START Data for analysis
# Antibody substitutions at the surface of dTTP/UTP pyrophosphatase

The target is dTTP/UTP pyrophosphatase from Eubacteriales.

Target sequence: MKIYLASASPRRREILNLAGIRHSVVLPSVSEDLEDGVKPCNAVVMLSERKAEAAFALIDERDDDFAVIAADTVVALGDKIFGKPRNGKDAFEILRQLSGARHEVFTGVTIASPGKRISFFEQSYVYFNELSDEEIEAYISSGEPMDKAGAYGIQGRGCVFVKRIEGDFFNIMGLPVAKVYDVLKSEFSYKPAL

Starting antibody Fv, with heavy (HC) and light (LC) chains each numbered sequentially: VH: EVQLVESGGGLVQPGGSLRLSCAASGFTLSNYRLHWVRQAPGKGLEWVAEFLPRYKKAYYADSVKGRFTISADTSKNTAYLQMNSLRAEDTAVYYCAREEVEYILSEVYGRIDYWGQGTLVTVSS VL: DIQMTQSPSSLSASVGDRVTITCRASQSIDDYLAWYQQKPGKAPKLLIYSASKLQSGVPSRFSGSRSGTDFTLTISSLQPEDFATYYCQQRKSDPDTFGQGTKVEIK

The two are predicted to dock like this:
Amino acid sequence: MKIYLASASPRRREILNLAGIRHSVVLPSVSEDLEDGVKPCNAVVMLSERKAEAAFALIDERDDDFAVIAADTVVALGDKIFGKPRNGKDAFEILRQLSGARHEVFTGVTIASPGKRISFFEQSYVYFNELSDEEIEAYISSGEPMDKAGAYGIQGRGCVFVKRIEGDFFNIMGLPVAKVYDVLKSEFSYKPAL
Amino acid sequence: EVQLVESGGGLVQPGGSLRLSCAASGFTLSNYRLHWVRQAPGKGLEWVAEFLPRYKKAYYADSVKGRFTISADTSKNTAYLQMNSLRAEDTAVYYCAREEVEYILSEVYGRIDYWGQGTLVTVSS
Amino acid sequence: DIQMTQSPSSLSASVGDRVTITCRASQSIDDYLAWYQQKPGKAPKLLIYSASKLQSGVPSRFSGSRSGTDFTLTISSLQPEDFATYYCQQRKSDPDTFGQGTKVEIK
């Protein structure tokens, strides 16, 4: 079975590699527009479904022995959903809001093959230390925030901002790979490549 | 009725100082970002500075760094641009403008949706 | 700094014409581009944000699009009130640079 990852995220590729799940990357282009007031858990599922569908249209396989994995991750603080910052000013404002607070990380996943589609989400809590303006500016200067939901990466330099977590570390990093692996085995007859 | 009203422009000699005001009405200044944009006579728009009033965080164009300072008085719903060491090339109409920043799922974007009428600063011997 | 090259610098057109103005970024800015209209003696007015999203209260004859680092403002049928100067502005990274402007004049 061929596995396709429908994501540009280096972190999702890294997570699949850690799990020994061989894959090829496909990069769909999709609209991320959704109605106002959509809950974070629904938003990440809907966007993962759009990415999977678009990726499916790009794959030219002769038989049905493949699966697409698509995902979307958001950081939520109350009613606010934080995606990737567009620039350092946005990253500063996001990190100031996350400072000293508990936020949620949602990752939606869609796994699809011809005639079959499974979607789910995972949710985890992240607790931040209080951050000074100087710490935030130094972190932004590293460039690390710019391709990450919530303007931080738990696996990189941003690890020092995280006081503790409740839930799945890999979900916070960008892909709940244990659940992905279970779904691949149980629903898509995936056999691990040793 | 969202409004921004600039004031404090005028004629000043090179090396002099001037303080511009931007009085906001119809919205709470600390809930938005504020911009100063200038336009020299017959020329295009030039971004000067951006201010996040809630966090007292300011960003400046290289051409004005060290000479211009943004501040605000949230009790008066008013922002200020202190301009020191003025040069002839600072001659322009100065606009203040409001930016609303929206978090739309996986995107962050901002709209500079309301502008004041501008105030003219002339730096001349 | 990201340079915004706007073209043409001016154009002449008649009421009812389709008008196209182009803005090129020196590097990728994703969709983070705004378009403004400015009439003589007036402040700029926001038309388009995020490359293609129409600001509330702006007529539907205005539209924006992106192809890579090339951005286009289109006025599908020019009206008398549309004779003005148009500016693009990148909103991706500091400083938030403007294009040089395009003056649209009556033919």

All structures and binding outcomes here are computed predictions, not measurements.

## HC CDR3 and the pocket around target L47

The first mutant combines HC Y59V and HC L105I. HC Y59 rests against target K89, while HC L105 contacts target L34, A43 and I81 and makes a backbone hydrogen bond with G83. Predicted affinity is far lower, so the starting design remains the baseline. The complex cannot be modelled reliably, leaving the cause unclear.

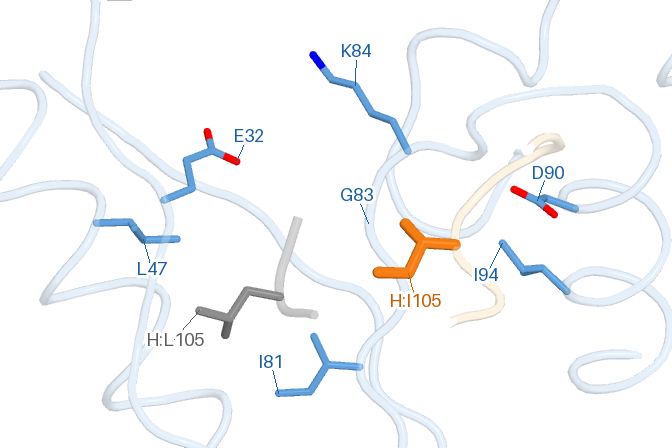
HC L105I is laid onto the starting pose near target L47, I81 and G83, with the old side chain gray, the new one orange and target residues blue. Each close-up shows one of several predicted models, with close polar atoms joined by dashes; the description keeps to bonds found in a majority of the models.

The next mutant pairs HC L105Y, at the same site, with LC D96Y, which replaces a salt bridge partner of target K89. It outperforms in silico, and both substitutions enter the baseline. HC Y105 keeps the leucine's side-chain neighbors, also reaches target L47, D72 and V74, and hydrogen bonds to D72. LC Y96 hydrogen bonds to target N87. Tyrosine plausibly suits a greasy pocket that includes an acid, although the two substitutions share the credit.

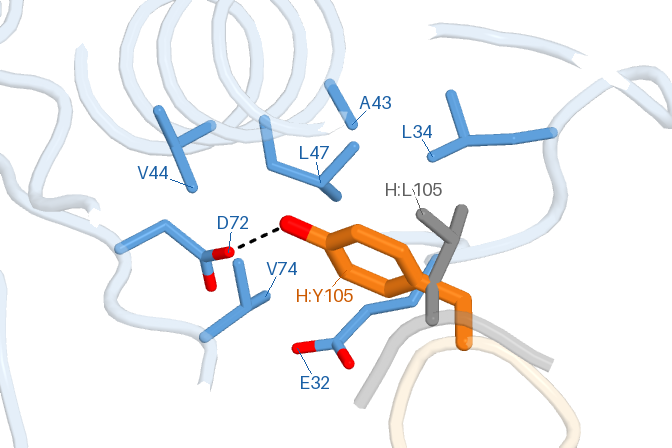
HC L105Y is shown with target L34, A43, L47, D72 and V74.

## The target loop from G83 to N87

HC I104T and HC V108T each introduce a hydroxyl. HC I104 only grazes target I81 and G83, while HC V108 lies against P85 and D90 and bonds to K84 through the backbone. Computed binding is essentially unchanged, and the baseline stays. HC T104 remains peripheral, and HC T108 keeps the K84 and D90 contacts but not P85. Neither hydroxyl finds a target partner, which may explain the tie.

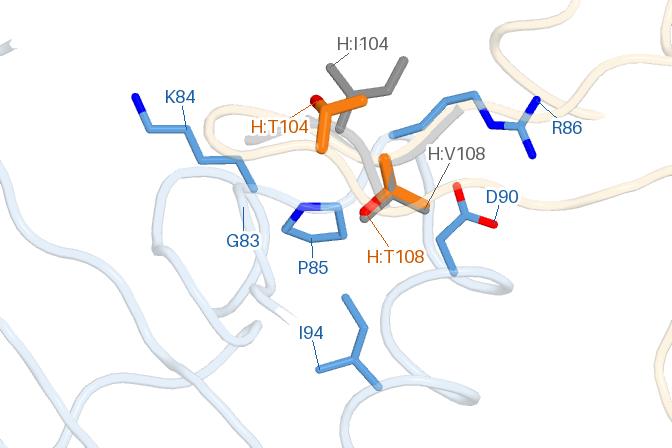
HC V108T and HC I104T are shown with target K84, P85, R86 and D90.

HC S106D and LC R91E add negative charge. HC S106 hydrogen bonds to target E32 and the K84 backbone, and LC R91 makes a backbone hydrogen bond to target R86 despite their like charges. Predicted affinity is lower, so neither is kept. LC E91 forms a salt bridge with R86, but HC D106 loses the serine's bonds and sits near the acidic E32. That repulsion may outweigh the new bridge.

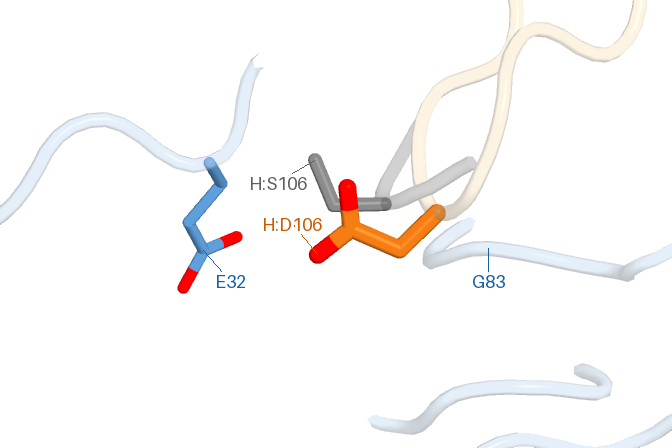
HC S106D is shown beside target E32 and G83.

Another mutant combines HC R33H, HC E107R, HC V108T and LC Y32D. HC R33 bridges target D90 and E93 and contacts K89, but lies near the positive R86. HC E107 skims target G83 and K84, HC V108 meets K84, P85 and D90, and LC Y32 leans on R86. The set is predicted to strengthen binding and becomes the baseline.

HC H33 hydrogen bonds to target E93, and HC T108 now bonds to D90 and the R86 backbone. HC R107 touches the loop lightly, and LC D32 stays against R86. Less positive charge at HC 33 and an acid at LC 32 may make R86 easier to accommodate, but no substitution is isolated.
END Data for analysis
[Task item]:
Please copy the data shown above, line by line and exactly, omitting the images.

[Result below]:
# Antibody substitutions at the surface of dTTP/UTP pyrophosphatase

The target is dTTP/UTP pyrophosphatase from Eubacteriales.

Target sequence: MKIYLASASPRRREILNLAGIRHSVVLPSVSEDLEDGVKPCNAVVMLSERKAEAAFALIDERDDDFAVIAADTVVALGDKIFGKPRNGKDAFEILRQLSGARHEVFTGVTIASPGKRISFFEQSYVYFNELSDEEIEAYISSGEPMDKAGAYGIQGRGCVFVKRIEGDFFNIMGLPVAKVYDVLKSEFSYKPAL

Starting antibody Fv, with heavy (HC) and light (LC) chains each numbered sequentially: VH: EVQLVESGGGLVQPGGSLRLSCAASGFTLSNYRLHWVRQAPGKGLEWVAEFLPRYKKAYYADSVKGRFTISADTSKNTAYLQMNSLRAEDTAVYYCAREEVEYILSEVYGRIDYWGQGTLVTVSS VL: DIQMTQSPSSLSASVGDRVTITCRASQSIDDYLAWYQQKPGKAPKLLIYSASKLQSGVPSRFSGSRSGTDFTLTISSLQPEDFATYYCQQRKSDPDTFGQGTKVEIK

The two are predicted to dock like this:
Amino acid sequence: MKIYLASASPRRREILNLAGIRHSVVLPSVSEDLEDGVKPCNAVVMLSERKAEAAFALIDERDDDFAVIAADTVVALGDKIFGKPRNGKDAFEILRQLSGARHEVFTGVTIASPGKRISFFEQSYVYFNELSDEEIEAYISSGEPMDKAGAYGIQGRGCVFVKRIEGDFFNIMGLPVAKVYDVLKSEFSYKPAL
Amino acid sequence: EVQLVESGGGLVQPGGSLRLSCAASGFTLSNYRLHWVRQAPGKGLEWVAEFLPRYKKAYYADSVKGRFTISADTSKNTAYLQMNSLRAEDTAVYYCAREEVEYILSEVYGRIDYWGQGTLVTVSS
Amino acid sequence: DIQMTQSPSSLSASVGDRVTITCRASQSIDDYLAWYQQKPGKAPKLLIYSASKLQSGVPSRFSGSRSGTDFTLTISSLQPEDFATYYCQQRKSDPDTFGQGTKVEIK
């Protein structure tokens, strides 16, 4: 079975590699527009479904022995959903809001093959230390925030901002790979490549 | 009725100082970002500075760094641009403008949706 | 700094014409581009944000699009009130640079 990852995220590729799940990357282009007031858990599922569908249209396989994995991750603080910052000013404002607070990380996943589609989400809590303006500016200067939901990466330099977590570390990093692996085995007859 | 009203422009000699005001009405200044944009006579728009009033965080164009300072008085719903060491090339109409920043799922974007009428600063011997 | 090259610098057109103005970024800015209209003696007015999203209260004859680092403002049928100067502005990274402007004049 061929596995396709429908994501540009280096972190999702890294997570699949850690799990020994061989894959090829496909990069769909999709609209991320959704109605106002959509809950974070629904938003990440809907966007993962759009990415999977678009990726499916790009794959030219002769038989049905493949699966697409698509995902979307958001950081939520109350009613606010934080995606990737567009620039350092946005990253500063996001990190100031996350400072000293508990936020949620949602990752939606869609796994699809011809005639079959499974979607789910995972949710985890992240607790931040209080951050000074100087710490935030130094972190932004590293460039690390710019391709990450919530303007931080738990696996990189941003690890020092995280006081503790409740839930799945890999979900916070960008892909709940244990659940992905279970779904691949149980629903898509995936056999691990040793 | 969202409004921004600039004031404090005028004629000043090179090396002099001037303080511009931007009085906001119809919205709470600390809930938005504020911009100063200038336009020299017959020329295009030039971004000067951006201010996040809630966090007292300011960003400046290289051409004005060290000479211009943004501040605000949230009790008066008013922002200020202190301009020191003025040069002839600072001659322009100065606009203040409001930016609303929206978090739309996986995107962050901002709209500079309301502008004041501008105030003219002339730096001349 | 990201340079915004706007073209043409001016154009002449008649009421009812389709008008196209182009803005090129020196590097990728994703969709983070705004378009403004400015009439003589007036402040700029926001038309388009995020490359293609129409600001509330702006007529539907205005539209924006992106192809890579090339951005286009289109006025599908020019009206008398549309004779003005148009500016693009990148909103991706500091400083938030403007294009040089395009003056649209009556033919």

All structures and binding outcomes here are computed predictions, not measurements.

## HC CDR3 and the pocket around target L47

The first mutant combines HC Y59V and HC L105I. HC Y59 rests against target K89, while HC L105 contacts target L34, A43 and I81 and makes a backbone hydrogen bond with G83. Predicted affinity is far lower, so the starting design remains the baseline. The complex cannot be modelled reliably, leaving the cause unclear.

HC L105I is laid onto the starting pose near target L47, I81 and G83, with the old side chain gray, the new one orange and target residues blue. Each close-up shows one of several predicted models, with close polar atoms joined by dashes; the description keeps to bonds found in a majority of the models.

The next mutant pairs HC L105Y, at the same site, with LC D96Y, which replaces a salt bridge partner of target K89. It outperforms in silico, and both substitutions enter the baseline. HC Y105 keeps the leucine's side-chain neighbors, also reaches target L47, D72 and V74, and hydrogen bonds to D72. LC Y96 hydrogen bonds to target N87. Tyrosine plausibly suits a greasy pocket that includes an acid, although the two substitutions share the credit.

HC L105Y is shown with target L34, A43, L47, D72 and V74.

## The target loop from G83 to N87

HC I104T and HC V108T each introduce a hydroxyl. HC I104 only grazes target I81 and G83, while HC V108 lies against P85 and D90 and bonds to K84 through the backbone. Computed binding is essentially unchanged, and the baseline stays. HC T104 remains peripheral, and HC T108 keeps the K84 and D90 contacts but not P85. Neither hydroxyl finds a target partner, which may explain the tie.

HC V108T and HC I104T are shown with target K84, P85, R86 and D90.

HC S106D and LC R91E add negative charge. HC S106 hydrogen bonds to target E32 and the K84 backbone, and LC R91 makes a backbone hydrogen bond to target R86 despite their like charges. Predicted affinity is lower, so neither is kept. LC E91 forms a salt bridge with R86, but HC D106 loses the serine's bonds and sits near the acidic E32. That repulsion may outweigh the new bridge.

HC S106D is shown beside target E32 and G83.

Another mutant combines HC R33H, HC E107R, HC V108T and LC Y32D. HC R33 bridges target D90 and E93 and contacts K89, but lies near the positive R86. HC E107 skims target G83 and K84, HC V108 meets K84, P85 and D90, and LC Y32 leans on R86. The set is predicted to strengthen binding and becomes the baseline.

HC H33 hydrogen bonds to target E93, and HC T108 now bonds to D90 and the R86 backbone. HC R107 touches the loop lightly, and LC D32 stays against R86. Less positive charge at HC 33 and an acid at LC 32 may make R86 easier to accommodate, but no substitution is isolated.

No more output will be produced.